**Information given:**
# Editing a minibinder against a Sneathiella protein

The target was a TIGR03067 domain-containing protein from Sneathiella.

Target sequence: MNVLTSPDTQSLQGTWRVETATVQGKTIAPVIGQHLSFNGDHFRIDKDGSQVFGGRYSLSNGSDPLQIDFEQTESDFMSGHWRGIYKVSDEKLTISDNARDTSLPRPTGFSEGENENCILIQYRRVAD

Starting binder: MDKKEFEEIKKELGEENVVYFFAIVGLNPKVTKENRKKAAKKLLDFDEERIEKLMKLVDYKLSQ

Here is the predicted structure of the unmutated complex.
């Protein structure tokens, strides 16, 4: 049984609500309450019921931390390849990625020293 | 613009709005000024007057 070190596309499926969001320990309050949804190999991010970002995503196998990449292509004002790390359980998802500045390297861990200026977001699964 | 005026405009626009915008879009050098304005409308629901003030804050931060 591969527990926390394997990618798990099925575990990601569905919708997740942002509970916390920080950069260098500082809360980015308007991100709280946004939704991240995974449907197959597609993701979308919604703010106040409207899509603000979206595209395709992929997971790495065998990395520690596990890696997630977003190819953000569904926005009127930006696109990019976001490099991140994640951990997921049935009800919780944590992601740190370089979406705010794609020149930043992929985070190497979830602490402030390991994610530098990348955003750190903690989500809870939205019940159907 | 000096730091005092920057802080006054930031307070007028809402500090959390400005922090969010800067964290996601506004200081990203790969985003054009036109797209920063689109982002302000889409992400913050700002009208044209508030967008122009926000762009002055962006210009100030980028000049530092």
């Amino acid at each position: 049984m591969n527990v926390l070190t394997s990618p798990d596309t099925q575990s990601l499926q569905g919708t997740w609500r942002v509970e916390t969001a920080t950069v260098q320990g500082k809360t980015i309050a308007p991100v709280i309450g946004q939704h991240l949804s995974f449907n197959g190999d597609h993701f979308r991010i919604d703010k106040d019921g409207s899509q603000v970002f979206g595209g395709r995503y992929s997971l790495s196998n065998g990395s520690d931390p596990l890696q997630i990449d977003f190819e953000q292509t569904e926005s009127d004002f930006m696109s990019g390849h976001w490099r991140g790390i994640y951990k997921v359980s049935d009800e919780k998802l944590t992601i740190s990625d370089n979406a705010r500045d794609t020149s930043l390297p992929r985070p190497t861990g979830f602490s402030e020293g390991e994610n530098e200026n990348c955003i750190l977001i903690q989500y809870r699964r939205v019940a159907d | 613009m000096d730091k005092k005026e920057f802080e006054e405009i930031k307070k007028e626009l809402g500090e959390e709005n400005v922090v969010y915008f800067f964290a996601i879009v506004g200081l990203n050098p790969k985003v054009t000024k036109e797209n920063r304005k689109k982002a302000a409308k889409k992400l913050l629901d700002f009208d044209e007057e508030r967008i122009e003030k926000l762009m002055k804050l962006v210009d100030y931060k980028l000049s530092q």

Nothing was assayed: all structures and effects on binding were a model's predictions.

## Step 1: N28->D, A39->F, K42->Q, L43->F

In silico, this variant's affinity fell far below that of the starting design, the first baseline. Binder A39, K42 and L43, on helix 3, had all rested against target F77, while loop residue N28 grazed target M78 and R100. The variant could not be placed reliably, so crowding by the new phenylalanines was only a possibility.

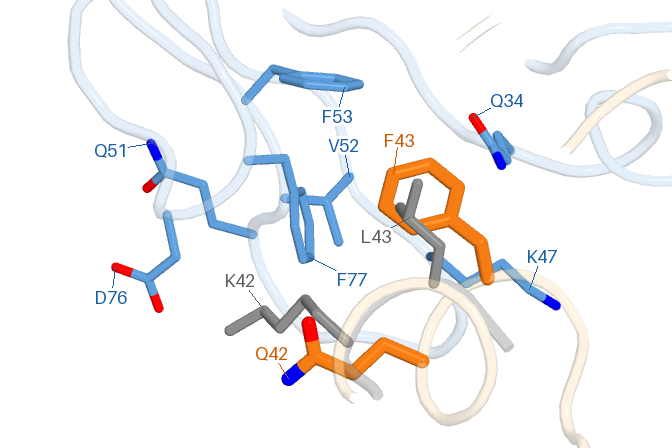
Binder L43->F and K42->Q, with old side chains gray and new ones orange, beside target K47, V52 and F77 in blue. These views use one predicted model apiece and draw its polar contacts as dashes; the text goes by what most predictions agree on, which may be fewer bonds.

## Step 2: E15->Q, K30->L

**Problem description:**
Reproduce each line in the listing above that mentions the string "model".

**Problem solution:**
Nothing was assayed: all structures and effects on binding were a model's predictions.
Binder L43->F and K42->Q, with old side chains gray and new ones orange, beside target K47, V52 and F77 in blue. These views use one predicted model apiece and draw its polar contacts as dashes; the text goes by what most predictions agree on, which may be fewer bonds.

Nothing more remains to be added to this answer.